In Ungarn sorgt ein Dekret der Orban-Regierung für Aufregung, denn obwohl ein Gericht einen für Donnerstag geplanten Streik der Fluglotsen bewilligt hatte, wurde dieser von der Staatsführung untersagt. Die Arbeitnehmervertreter sind der Ansicht, dass sich Viktor Orban und seine Minister über Gerichtsurteile hinwegsetzen würden.
Der ungarische Ministerpräsident steht außerhalb Ungarns immer wieder im Kreuzfeuer der Kritik, denn wiederholt gab es massive Angriffe gegen den Rechtsstaat und die Medienfreiheit. Auch gilt der Kurs von Orban als EU-feindlich, jedoch ist das von ihm geführte Land gleichzeitig einer der größten Netto-Empfänger von Geldern aus den vielen Töpfen der Europäischen Union. Jean-Claude Juncker bezeichnete während seiner Amtszeit als EU-Kommissionspräsident den ungarischen Politiker Viktor Orban gar als Diktator.

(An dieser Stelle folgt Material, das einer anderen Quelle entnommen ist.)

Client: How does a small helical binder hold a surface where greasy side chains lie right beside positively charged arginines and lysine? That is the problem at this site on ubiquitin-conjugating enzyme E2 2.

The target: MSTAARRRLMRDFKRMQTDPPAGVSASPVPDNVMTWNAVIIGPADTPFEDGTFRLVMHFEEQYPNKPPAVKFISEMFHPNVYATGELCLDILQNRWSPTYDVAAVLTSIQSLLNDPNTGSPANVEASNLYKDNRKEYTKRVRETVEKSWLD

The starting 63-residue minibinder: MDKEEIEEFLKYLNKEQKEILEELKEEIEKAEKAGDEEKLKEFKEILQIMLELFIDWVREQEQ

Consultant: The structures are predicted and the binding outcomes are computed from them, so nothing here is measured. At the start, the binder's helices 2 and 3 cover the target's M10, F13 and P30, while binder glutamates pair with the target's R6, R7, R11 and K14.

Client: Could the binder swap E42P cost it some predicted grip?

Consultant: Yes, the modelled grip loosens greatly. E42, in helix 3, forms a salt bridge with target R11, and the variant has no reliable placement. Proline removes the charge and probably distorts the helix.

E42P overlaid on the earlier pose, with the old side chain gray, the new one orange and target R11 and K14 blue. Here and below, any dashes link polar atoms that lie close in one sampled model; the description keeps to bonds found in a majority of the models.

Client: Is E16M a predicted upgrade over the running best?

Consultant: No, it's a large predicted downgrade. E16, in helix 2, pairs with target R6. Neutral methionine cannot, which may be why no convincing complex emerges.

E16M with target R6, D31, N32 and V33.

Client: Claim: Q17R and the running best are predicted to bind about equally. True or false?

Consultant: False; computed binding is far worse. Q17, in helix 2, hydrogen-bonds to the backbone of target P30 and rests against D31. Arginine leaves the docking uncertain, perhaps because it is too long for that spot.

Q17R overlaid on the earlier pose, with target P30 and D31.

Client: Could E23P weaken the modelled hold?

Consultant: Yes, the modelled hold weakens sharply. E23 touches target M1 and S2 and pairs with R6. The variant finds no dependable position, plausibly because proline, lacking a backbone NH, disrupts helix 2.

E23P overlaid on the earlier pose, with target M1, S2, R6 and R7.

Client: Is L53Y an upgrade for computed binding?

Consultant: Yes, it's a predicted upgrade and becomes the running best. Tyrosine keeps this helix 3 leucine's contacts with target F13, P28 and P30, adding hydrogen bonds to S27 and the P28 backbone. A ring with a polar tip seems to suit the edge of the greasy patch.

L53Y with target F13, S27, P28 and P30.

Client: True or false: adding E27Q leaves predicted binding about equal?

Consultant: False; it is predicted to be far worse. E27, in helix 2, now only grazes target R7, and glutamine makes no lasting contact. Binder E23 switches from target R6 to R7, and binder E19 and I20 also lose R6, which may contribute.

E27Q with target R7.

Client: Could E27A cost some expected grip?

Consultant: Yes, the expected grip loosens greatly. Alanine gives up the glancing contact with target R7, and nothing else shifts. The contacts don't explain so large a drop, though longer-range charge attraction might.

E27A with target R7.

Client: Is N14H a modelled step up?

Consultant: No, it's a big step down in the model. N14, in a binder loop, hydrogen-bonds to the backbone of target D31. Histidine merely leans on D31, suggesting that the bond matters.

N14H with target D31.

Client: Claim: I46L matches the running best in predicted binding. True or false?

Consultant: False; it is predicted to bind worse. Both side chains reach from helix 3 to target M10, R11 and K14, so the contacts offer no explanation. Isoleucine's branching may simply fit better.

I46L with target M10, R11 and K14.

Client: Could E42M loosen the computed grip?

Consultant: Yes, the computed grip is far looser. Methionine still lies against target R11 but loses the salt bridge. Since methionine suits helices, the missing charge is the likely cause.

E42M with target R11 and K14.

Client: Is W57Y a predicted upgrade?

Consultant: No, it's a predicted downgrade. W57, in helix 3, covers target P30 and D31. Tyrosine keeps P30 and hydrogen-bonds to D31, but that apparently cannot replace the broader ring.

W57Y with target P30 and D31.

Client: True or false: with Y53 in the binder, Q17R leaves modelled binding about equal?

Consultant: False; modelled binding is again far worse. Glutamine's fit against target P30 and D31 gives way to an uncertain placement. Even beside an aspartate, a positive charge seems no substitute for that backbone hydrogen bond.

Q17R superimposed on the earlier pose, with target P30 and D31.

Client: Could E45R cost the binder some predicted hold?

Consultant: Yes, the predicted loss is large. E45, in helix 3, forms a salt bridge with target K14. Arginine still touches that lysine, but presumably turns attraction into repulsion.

„Es ist eine Bankrotterklärung der ungarischen Regierung, dass sie sich mit Hilfe einer Regierungsverordnung über ein Urteil des Arbeitsgerichtes hinwegsetzt. Das Urteil besagt, dass der für Donnerstag diese Woche geplante Streik der ungarischen Fluglotsinnen und Fluglotsen für bessere Arbeitsbedingungen rechtens gewesen wäre. An gerichtlichen Entscheidungen darf nicht gerüttelt werden, auch in Ungarn nicht“, so Daniel Liebhart, Vorsitzender des Fachbereichs Luftfahrt der Gewerkschaft Vida, die sich mit ihren ungarischen Kollegen solidarisch zeigt.

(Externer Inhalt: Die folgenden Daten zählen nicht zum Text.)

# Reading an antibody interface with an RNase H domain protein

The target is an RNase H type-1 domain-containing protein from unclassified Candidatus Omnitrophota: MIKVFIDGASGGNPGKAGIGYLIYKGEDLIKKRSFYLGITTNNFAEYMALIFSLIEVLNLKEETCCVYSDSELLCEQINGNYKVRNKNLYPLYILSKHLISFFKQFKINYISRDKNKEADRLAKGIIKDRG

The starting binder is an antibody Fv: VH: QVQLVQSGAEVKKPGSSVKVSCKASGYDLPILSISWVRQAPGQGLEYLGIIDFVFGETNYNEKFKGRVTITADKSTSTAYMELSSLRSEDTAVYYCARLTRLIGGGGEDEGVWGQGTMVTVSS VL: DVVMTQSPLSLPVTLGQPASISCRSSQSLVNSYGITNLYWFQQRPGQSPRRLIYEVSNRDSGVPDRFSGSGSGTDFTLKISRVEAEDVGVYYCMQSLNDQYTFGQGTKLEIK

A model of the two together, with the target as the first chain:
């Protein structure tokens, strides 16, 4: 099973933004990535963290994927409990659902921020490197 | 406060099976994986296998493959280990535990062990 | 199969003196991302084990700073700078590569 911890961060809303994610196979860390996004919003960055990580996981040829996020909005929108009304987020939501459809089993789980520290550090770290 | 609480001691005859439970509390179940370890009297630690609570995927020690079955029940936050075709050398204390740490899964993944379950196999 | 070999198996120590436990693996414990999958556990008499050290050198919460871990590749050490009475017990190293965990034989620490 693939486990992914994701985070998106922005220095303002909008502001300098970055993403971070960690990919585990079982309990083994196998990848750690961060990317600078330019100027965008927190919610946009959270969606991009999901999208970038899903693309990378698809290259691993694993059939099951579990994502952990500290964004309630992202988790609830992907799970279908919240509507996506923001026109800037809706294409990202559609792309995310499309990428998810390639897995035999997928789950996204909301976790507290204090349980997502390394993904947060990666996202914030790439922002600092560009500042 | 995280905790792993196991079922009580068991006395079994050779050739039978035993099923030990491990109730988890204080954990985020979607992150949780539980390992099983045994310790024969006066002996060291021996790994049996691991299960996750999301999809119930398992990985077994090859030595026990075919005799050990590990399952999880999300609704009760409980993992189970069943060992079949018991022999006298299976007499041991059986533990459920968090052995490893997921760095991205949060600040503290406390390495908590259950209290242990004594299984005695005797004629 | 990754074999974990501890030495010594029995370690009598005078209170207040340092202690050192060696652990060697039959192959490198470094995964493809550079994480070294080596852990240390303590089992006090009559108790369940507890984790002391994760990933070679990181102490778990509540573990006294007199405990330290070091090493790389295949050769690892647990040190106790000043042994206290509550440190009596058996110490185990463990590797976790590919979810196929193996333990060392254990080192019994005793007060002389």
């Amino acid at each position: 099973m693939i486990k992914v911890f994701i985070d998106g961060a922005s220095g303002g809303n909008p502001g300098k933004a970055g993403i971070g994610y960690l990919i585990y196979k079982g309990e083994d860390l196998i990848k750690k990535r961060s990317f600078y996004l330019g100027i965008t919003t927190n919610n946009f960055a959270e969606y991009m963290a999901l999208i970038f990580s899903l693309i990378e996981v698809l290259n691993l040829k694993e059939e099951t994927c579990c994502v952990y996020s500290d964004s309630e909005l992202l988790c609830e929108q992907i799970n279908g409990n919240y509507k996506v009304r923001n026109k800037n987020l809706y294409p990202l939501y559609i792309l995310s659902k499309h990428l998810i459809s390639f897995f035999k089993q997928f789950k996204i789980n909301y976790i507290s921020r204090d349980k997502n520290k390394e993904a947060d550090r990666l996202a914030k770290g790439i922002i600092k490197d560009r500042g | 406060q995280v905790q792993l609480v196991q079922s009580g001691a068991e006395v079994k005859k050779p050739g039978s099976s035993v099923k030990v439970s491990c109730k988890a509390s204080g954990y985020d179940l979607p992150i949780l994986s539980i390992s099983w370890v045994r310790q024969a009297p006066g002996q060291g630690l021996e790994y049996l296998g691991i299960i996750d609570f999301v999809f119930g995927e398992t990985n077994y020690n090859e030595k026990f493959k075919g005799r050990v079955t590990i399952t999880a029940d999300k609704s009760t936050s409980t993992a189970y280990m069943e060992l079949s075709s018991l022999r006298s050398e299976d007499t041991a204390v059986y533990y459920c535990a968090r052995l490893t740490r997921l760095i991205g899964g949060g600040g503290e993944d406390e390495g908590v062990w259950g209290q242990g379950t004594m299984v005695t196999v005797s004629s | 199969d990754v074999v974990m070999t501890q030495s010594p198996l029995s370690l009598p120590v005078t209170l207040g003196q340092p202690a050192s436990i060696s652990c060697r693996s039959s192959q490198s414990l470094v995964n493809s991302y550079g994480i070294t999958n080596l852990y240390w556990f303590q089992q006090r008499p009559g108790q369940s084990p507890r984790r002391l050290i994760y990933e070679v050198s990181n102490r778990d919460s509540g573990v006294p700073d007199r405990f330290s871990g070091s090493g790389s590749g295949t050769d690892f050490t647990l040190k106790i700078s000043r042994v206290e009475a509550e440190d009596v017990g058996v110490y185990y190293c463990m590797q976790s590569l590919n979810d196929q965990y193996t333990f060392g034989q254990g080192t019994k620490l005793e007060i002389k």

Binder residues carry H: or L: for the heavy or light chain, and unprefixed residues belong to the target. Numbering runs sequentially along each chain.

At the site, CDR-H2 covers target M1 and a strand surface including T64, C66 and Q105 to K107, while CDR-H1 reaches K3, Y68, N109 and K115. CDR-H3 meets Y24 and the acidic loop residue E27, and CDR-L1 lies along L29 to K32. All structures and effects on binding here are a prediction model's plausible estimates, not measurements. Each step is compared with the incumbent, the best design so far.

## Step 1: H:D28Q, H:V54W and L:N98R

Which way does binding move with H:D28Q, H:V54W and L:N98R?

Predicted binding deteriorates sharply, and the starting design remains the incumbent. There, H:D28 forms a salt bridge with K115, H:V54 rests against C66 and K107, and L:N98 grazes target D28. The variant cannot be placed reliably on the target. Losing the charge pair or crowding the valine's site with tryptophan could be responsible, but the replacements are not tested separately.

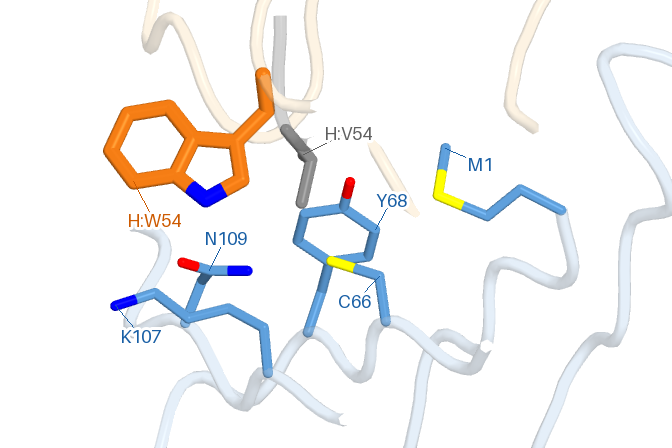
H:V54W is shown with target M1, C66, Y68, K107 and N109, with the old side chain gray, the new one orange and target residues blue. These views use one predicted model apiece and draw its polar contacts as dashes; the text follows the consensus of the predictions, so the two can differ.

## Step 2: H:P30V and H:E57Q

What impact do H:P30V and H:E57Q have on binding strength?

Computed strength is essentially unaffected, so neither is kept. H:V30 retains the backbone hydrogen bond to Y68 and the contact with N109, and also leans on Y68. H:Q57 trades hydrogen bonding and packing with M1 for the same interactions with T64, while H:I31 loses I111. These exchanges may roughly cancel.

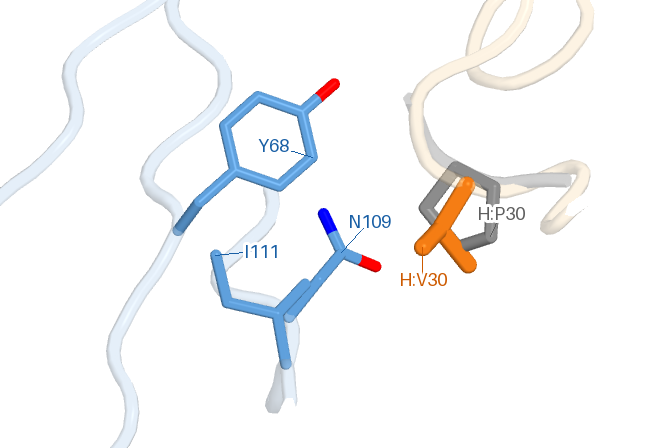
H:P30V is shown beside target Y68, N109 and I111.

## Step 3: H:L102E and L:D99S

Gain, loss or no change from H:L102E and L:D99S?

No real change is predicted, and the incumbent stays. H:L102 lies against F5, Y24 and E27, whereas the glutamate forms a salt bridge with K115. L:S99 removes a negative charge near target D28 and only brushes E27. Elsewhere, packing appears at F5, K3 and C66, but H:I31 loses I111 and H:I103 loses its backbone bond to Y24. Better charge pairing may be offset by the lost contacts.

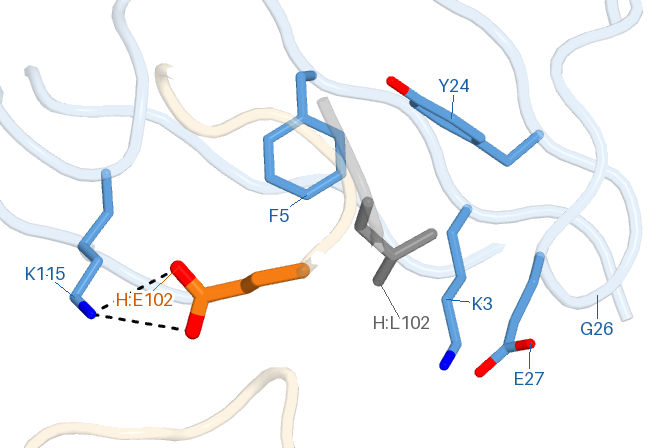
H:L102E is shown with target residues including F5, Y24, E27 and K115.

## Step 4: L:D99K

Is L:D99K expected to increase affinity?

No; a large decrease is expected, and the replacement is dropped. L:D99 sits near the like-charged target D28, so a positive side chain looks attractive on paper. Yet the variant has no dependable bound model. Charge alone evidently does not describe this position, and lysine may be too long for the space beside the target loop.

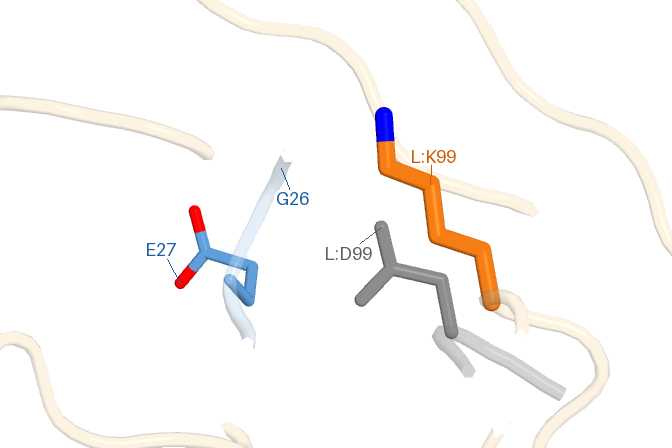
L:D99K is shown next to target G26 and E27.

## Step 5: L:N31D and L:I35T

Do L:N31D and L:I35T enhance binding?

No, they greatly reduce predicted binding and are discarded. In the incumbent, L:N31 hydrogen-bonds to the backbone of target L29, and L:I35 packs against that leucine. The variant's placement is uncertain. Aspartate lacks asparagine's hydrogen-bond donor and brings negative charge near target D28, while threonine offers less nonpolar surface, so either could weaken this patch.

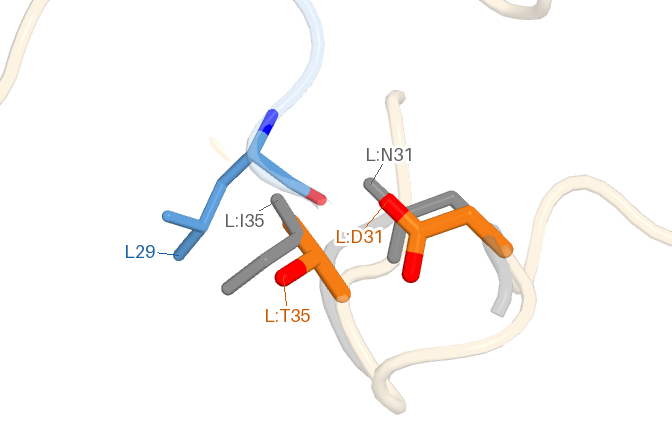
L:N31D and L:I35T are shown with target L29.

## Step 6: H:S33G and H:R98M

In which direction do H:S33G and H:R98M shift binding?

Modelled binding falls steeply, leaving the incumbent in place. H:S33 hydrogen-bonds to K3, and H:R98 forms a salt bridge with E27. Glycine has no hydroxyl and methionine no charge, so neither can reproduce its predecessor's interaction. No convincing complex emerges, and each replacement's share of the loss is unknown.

Das Orban-Regime untersagte in der am Montagabend mittels Dekret herausgegeben Verordnung auch künftige Lotsenstreiks. Liebhart hält das Vorgehen der Orban-Regierung für eine Erinnerung an „Diktaturen dunkler Vergangenheit“ und weist darauf hin, dass die ungarische Regierung sich in eine laufende Verhandlung eingemischt hat, die durch nationales Recht und internationale Verträge und Gremien geregelt ist. Die Regierung habe die vom ungarischen Parlament in Zusammenhang mit der Pandemie erteilte rechtliche Befugnis missbraucht, ist Liebhart empört und kündigt weitere Schritte an.

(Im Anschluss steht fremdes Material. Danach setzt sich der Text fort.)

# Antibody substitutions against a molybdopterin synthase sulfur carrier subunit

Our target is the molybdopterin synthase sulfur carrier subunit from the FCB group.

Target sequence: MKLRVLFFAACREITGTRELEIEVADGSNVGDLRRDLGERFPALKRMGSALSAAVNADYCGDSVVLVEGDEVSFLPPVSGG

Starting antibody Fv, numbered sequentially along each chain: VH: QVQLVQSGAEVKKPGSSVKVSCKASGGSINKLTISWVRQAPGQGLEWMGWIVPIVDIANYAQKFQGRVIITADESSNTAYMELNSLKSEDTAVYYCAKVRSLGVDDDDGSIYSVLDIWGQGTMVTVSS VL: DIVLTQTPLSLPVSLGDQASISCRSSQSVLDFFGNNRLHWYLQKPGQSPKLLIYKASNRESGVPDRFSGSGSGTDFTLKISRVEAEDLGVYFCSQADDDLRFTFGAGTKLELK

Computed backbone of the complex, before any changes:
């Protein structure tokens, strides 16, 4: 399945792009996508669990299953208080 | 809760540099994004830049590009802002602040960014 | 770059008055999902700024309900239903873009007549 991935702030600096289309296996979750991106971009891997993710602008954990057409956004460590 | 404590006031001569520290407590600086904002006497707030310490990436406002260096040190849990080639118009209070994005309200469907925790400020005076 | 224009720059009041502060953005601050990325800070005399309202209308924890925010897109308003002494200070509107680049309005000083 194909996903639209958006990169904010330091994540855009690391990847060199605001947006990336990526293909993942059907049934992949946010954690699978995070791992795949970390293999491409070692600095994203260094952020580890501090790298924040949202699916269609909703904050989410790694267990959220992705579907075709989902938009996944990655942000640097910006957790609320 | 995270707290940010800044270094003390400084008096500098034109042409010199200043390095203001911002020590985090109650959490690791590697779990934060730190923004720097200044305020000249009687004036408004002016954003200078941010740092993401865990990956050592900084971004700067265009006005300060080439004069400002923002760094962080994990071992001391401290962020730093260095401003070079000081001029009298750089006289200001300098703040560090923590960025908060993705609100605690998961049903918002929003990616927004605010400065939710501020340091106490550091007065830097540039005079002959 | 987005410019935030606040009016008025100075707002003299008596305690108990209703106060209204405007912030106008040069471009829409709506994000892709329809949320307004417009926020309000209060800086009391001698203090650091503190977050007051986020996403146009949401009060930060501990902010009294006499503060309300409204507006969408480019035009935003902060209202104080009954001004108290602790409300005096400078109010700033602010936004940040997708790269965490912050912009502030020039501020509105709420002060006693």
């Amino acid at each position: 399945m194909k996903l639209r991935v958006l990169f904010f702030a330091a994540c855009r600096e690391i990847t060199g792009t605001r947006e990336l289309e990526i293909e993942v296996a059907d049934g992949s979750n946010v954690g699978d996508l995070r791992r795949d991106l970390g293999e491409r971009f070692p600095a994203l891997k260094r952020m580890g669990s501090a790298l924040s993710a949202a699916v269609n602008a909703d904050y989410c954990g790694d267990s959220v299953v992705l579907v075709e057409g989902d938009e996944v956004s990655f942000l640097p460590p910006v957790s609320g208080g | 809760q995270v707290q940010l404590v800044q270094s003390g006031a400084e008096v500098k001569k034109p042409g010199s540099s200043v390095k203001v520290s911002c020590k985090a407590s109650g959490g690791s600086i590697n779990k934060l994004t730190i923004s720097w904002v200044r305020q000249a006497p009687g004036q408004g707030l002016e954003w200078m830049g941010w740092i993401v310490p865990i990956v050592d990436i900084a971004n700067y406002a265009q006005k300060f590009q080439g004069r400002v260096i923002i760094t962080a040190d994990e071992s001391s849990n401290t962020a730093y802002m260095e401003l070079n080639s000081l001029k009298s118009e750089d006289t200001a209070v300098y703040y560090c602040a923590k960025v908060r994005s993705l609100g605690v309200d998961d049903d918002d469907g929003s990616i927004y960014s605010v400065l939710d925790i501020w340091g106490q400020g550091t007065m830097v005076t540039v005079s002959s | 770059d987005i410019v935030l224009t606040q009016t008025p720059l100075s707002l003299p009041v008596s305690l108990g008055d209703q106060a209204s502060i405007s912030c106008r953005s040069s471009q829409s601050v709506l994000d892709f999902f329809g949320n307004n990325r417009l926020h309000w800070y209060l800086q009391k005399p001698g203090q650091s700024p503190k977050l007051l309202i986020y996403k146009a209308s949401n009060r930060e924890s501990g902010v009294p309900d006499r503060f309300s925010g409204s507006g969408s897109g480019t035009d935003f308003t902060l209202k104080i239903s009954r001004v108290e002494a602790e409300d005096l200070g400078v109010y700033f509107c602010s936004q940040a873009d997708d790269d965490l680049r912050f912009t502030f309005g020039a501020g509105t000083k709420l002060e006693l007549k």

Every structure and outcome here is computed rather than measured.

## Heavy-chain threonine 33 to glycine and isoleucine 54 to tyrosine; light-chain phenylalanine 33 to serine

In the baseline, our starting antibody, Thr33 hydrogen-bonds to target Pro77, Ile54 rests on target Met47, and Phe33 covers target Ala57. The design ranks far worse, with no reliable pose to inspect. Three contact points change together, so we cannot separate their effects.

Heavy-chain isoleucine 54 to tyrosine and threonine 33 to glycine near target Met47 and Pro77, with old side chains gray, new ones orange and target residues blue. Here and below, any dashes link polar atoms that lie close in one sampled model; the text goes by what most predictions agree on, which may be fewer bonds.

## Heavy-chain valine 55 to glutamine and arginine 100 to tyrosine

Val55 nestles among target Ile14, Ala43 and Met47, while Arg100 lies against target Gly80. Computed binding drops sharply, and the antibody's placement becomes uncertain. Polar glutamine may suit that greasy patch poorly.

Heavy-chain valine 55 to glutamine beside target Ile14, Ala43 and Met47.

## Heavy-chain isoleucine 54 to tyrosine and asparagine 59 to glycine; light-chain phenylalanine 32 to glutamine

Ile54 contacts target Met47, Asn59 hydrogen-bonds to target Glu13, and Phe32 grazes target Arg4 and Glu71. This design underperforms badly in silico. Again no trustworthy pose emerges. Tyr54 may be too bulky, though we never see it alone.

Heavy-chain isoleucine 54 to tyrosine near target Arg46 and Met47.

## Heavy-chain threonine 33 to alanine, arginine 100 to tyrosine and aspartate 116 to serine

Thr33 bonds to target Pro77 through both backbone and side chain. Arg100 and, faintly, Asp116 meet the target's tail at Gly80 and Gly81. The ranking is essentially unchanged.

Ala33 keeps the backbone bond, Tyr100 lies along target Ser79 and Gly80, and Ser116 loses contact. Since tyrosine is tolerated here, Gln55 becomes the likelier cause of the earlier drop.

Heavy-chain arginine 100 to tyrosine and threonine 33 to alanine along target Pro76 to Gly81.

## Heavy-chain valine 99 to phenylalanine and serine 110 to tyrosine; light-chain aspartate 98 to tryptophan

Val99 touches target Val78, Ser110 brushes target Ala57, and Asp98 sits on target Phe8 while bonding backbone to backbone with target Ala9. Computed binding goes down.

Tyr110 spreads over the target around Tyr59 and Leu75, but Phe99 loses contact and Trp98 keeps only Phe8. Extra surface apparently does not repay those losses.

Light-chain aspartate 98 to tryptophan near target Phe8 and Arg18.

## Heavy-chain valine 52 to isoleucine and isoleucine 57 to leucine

„Wenn dieses Vorgehen Schule macht und akzeptiert wird, ist es nur eine Frage der Zeit, bis andere Regierungen folgen. Ungarn ist ein Rechtsstaat, und in einem Rechtsstaat muss Recht Recht bleiben. Für die Kolleginnen und Kollegen ist die Situation sehr belastend. Wer täglich mit der Angst lebt, morgen aufgrund von Befindlichkeiten einzelner Mächtiger auf der Straße zu stehen, kann seine Arbeit nicht gut machen. In Berufen, in denen weitreichende Entscheidungen in Millisekunden getroffen werden müssen, könne eine solche Kultur negative Auswirkungen mit sich bringen. Ein Fluglotse muss aber jederzeit in der Lage sein, in unvorhergesehene Situationen schwierige Entscheidungen zu treffen. Dem Vorgehen der ungarischen Regierung muss auf EU-Ebene dringend ein Riegel vorgeschoben werden“, so Liebhart, der auf ein rasches Einschreiten der Europäischen Union hofft.